_What the task requires:_
Copy the entries below exactly; any picture among them should be left out.

____

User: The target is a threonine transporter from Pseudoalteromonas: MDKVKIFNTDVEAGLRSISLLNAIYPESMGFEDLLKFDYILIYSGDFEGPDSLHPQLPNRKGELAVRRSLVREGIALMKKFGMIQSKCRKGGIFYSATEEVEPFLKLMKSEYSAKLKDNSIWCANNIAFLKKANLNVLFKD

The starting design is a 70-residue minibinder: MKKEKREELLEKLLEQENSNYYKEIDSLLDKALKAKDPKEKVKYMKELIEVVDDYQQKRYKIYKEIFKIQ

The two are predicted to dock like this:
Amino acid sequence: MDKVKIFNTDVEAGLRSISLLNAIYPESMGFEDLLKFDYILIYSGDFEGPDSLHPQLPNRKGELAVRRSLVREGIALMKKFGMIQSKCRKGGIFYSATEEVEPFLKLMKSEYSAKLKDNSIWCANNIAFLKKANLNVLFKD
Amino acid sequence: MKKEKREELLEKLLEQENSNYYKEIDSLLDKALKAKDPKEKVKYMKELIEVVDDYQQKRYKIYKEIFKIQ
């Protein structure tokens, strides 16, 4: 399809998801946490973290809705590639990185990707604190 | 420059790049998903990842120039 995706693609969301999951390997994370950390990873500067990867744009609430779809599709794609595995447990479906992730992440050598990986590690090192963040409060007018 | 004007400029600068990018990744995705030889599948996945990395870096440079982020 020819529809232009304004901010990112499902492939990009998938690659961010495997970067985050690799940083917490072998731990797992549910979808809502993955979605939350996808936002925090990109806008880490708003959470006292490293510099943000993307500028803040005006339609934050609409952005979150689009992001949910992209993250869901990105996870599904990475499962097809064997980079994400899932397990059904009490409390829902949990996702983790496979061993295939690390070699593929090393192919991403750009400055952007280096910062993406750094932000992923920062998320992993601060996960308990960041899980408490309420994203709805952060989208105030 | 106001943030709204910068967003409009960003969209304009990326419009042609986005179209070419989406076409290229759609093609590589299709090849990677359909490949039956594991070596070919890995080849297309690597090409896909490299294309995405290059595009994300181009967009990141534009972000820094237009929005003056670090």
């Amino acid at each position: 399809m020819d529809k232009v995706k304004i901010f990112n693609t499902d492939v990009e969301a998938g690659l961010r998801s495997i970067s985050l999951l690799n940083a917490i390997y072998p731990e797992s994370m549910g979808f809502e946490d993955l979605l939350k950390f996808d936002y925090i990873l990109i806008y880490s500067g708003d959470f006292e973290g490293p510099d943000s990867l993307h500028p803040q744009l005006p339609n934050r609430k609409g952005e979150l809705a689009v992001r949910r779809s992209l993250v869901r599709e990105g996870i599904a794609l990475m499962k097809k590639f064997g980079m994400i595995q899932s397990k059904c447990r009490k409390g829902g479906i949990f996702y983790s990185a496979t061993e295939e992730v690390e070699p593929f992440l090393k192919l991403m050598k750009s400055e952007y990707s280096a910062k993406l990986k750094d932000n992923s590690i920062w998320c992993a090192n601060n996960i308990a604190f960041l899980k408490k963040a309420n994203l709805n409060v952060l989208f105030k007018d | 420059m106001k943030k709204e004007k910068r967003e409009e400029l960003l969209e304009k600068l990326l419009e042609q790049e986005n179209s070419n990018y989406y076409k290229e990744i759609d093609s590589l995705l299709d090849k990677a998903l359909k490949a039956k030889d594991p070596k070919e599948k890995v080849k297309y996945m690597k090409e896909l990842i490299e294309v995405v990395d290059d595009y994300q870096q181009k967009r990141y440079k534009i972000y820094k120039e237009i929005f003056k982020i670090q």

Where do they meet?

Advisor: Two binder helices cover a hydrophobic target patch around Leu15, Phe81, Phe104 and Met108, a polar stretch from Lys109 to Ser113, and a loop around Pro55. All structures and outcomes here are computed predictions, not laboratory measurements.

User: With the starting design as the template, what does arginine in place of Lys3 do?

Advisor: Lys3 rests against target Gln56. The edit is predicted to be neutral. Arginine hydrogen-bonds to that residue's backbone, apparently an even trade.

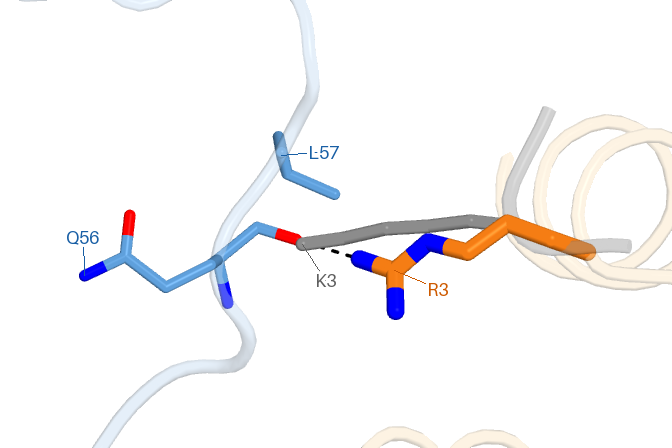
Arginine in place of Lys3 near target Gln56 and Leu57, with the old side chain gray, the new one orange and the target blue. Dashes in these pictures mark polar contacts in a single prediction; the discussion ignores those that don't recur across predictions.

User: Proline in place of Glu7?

____

_Problem solution:_
User: The target is a threonine transporter from Pseudoalteromonas: MDKVKIFNTDVEAGLRSISLLNAIYPESMGFEDLLKFDYILIYSGDFEGPDSLHPQLPNRKGELAVRRSLVREGIALMKKFGMIQSKCRKGGIFYSATEEVEPFLKLMKSEYSAKLKDNSIWCANNIAFLKKANLNVLFKD

The starting design is a 70-residue minibinder: MKKEKREELLEKLLEQENSNYYKEIDSLLDKALKAKDPKEKVKYMKELIEVVDDYQQKRYKIYKEIFKIQ

The two are predicted to dock like this:
Amino acid sequence: MDKVKIFNTDVEAGLRSISLLNAIYPESMGFEDLLKFDYILIYSGDFEGPDSLHPQLPNRKGELAVRRSLVREGIALMKKFGMIQSKCRKGGIFYSATEEVEPFLKLMKSEYSAKLKDNSIWCANNIAFLKKANLNVLFKD
Amino acid sequence: MKKEKREELLEKLLEQENSNYYKEIDSLLDKALKAKDPKEKVKYMKELIEVVDDYQQKRYKIYKEIFKIQ
């Protein structure tokens, strides 16, 4: 399809998801946490973290809705590639990185990707604190 | 420059790049998903990842120039 995706693609969301999951390997994370950390990873500067990867744009609430779809599709794609595995447990479906992730992440050598990986590690090192963040409060007018 | 004007400029600068990018990744995705030889599948996945990395870096440079982020 020819529809232009304004901010990112499902492939990009998938690659961010495997970067985050690799940083917490072998731990797992549910979808809502993955979605939350996808936002925090990109806008880490708003959470006292490293510099943000993307500028803040005006339609934050609409952005979150689009992001949910992209993250869901990105996870599904990475499962097809064997980079994400899932397990059904009490409390829902949990996702983790496979061993295939690390070699593929090393192919991403750009400055952007280096910062993406750094932000992923920062998320992993601060996960308990960041899980408490309420994203709805952060989208105030 | 106001943030709204910068967003409009960003969209304009990326419009042609986005179209070419989406076409290229759609093609590589299709090849990677359909490949039956594991070596070919890995080849297309690597090409896909490299294309995405290059595009994300181009967009990141534009972000820094237009929005003056670090």
């Amino acid at each position: 399809m020819d529809k232009v995706k304004i901010f990112n693609t499902d492939v990009e969301a998938g690659l961010r998801s495997i970067s985050l999951l690799n940083a917490i390997y072998p731990e797992s994370m549910g979808f809502e946490d993955l979605l939350k950390f996808d936002y925090i990873l990109i806008y880490s500067g708003d959470f006292e973290g490293p510099d943000s990867l993307h500028p803040q744009l005006p339609n934050r609430k609409g952005e979150l809705a689009v992001r949910r779809s992209l993250v869901r599709e990105g996870i599904a794609l990475m499962k097809k590639f064997g980079m994400i595995q899932s397990k059904c447990r009490k409390g829902g479906i949990f996702y983790s990185a496979t061993e295939e992730v690390e070699p593929f992440l090393k192919l991403m050598k750009s400055e952007y990707s280096a910062k993406l990986k750094d932000n992923s590690i920062w998320c992993a090192n601060n996960i308990a604190f960041l899980k408490k963040a309420n994203l709805n409060v952060l989208f105030k007018d | 420059m106001k943030k709204e004007k910068r967003e409009e400029l960003l969209e304009k600068l990326l419009e042609q790049e986005n179209s070419n990018y989406y076409k290229e990744i759609d093609s590589l995705l299709d090849k990677a998903l359909k490949a039956k030889d594991p070596k070919e599948k890995v080849k297309y996945m690597k090409e896909l990842i490299e294309v995405v990395d290059d595009y994300q870096q181009k967009r990141y440079k534009i972000y820094k120039e237009i929005f003056k982020i670090q």

Where do they meet?

Advisor: Two binder helices cover a hydrophobic target patch around Leu15, Phe81, Phe104 and Met108, a polar stretch from Lys109 to Ser113, and a loop around Pro55. All structures and outcomes here are computed predictions, not laboratory measurements.

User: With the starting design as the template, what does arginine in place of Lys3 do?

Advisor: Lys3 rests against target Gln56. The edit is predicted to be neutral. Arginine hydrogen-bonds to that residue's backbone, apparently an even trade.

Arginine in place of Lys3 near target Gln56 and Leu57, with the old side chain gray, the new one orange and the target blue. Dashes in these pictures mark polar contacts in a single prediction; the discussion ignores those that don't recur across predictions.

User: Proline in place of Glu7?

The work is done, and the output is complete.